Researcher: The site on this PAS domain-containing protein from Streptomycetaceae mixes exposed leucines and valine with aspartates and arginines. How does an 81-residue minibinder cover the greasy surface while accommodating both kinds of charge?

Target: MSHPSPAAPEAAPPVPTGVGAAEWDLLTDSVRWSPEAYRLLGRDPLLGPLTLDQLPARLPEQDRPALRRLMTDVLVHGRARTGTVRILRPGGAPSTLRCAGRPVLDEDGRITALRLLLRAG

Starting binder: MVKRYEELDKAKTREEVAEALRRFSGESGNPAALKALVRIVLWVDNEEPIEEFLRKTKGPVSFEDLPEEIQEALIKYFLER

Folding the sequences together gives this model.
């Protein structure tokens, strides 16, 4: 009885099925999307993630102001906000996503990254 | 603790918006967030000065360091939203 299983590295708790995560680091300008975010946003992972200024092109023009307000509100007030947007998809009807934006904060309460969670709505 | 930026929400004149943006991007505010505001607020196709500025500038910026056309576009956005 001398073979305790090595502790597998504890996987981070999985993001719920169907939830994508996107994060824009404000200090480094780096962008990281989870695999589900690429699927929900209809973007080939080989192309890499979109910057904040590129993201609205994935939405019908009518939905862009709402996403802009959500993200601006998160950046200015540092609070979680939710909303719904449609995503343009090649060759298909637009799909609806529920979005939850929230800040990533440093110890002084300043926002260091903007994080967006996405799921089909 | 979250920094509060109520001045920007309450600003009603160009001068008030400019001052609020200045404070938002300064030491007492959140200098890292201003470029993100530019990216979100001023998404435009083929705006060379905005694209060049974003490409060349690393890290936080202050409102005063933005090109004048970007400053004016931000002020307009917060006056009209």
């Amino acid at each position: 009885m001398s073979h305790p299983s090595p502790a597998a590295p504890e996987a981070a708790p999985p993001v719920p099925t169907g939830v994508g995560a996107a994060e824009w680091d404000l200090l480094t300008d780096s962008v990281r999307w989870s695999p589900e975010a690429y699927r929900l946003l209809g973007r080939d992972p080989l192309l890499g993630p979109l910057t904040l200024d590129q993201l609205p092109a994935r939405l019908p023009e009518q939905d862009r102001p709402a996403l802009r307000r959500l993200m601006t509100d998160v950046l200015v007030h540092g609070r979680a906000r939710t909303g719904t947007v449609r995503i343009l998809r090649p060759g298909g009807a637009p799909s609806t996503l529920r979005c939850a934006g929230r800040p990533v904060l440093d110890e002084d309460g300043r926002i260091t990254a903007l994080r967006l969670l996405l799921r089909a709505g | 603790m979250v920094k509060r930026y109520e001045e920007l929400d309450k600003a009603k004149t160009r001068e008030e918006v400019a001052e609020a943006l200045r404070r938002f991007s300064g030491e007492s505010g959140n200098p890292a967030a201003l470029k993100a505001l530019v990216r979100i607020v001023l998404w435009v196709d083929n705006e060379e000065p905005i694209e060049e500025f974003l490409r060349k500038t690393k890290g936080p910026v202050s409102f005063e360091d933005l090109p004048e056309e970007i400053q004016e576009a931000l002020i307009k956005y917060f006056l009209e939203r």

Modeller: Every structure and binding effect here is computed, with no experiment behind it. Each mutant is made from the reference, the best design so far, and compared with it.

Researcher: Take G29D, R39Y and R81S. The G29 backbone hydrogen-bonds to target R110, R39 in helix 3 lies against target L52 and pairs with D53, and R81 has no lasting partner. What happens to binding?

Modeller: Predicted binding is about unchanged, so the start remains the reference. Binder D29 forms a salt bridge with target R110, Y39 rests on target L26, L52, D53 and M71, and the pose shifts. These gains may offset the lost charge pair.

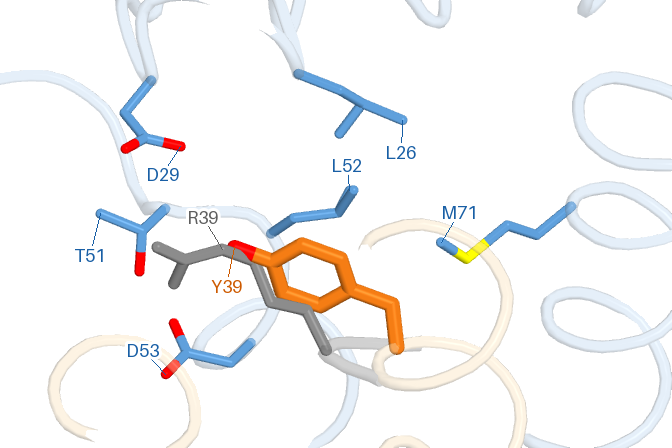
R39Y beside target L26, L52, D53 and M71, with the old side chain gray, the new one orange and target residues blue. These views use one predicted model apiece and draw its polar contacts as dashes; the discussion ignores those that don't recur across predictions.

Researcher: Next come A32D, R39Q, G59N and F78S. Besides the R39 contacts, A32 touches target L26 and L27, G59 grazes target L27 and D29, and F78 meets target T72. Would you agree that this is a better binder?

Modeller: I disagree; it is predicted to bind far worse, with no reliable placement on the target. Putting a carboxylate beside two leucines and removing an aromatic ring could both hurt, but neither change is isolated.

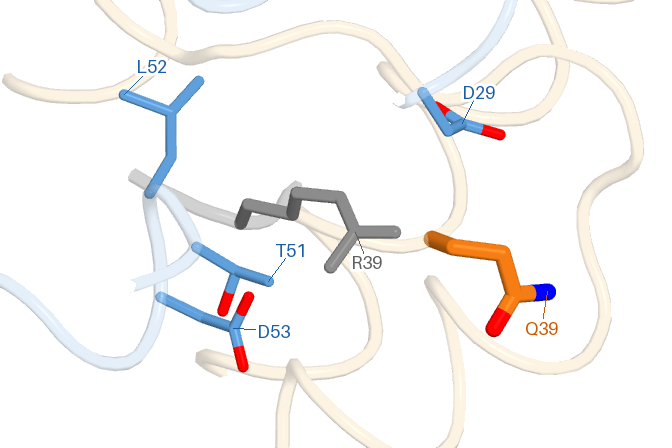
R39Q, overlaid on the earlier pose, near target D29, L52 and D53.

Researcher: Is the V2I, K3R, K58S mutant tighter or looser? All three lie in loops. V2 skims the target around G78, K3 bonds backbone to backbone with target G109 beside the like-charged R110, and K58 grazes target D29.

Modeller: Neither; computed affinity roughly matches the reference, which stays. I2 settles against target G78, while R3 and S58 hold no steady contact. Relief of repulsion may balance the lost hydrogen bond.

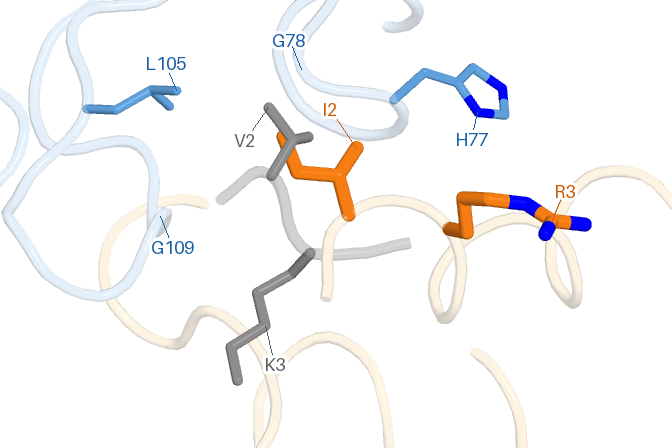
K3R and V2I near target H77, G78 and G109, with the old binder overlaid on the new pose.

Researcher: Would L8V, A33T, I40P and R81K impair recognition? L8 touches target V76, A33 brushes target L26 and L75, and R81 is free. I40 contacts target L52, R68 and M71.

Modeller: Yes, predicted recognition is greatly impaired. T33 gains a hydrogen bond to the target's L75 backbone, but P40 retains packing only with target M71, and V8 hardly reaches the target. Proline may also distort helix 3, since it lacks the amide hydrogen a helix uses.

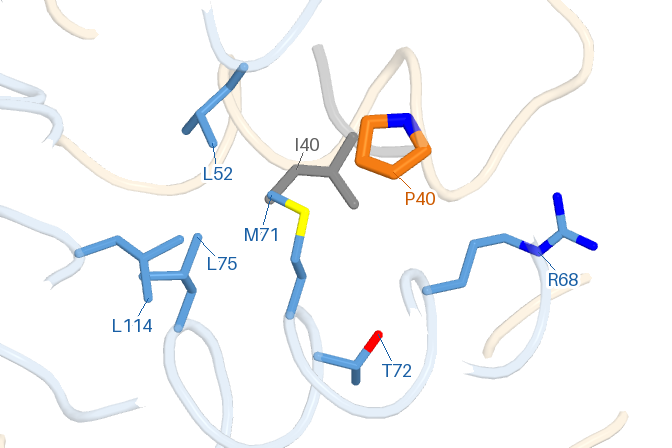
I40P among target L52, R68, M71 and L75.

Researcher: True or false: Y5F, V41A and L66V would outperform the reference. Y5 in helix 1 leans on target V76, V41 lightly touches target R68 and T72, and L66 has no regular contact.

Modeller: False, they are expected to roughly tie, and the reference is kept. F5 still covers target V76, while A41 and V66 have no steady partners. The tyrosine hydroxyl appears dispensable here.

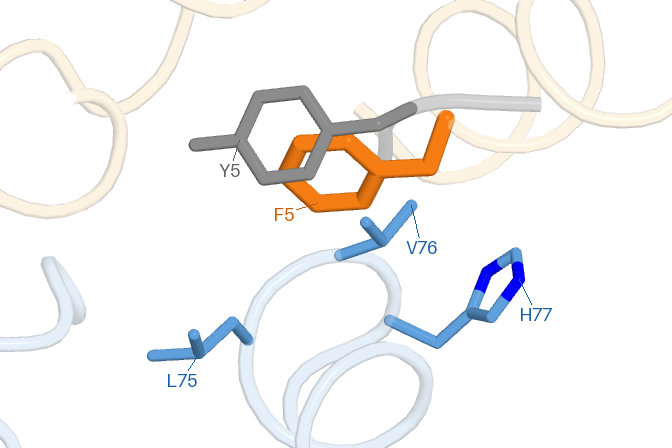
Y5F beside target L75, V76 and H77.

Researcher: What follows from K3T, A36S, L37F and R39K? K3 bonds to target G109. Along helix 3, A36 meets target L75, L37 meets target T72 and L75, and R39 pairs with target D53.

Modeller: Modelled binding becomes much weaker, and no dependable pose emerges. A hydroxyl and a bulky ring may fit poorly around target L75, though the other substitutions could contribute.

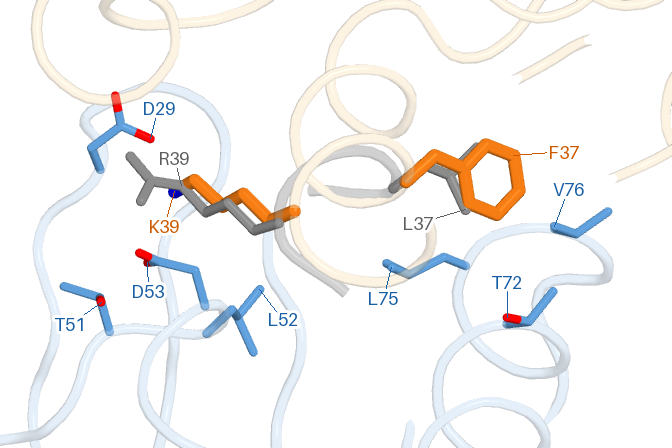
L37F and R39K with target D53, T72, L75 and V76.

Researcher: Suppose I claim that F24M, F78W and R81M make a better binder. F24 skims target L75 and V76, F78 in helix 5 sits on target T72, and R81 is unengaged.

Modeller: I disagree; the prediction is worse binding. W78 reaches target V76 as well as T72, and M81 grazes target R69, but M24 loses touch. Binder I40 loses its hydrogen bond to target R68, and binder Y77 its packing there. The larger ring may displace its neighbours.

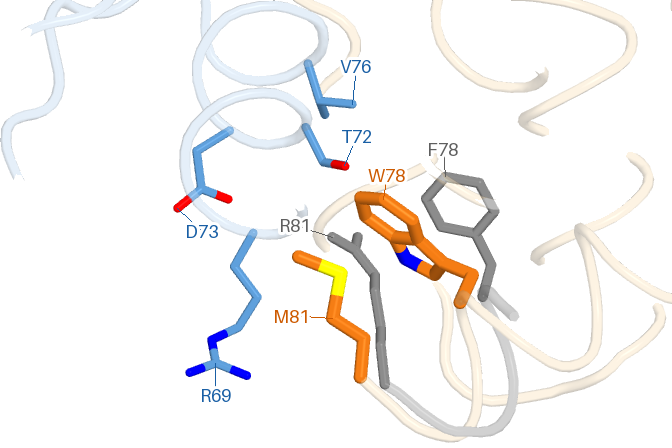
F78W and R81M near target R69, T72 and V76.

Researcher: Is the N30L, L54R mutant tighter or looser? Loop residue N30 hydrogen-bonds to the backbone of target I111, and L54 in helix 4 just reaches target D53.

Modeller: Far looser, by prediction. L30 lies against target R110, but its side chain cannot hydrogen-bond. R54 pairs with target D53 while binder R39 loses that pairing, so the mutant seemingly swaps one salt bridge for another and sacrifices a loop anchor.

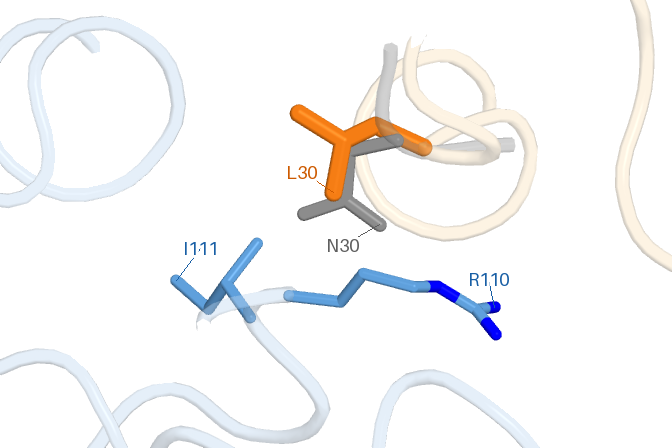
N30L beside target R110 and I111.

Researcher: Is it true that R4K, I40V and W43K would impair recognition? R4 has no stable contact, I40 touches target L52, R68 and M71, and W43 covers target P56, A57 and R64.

| Aim of the task |
Only lines holding the word "better" are wanted here; copy each from the listing.

| Response |
Researcher: Next come A32D, R39Q, G59N and F78S. Besides the R39 contacts, A32 touches target L26 and L27, G59 grazes target L27 and D29, and F78 meets target T72. Would you agree that this is a better binder?
Researcher: Suppose I claim that F24M, F78W and R81M make a better binder. F24 skims target L75 and V76, F78 in helix 5 sits on target T72, and R81 is unengaged.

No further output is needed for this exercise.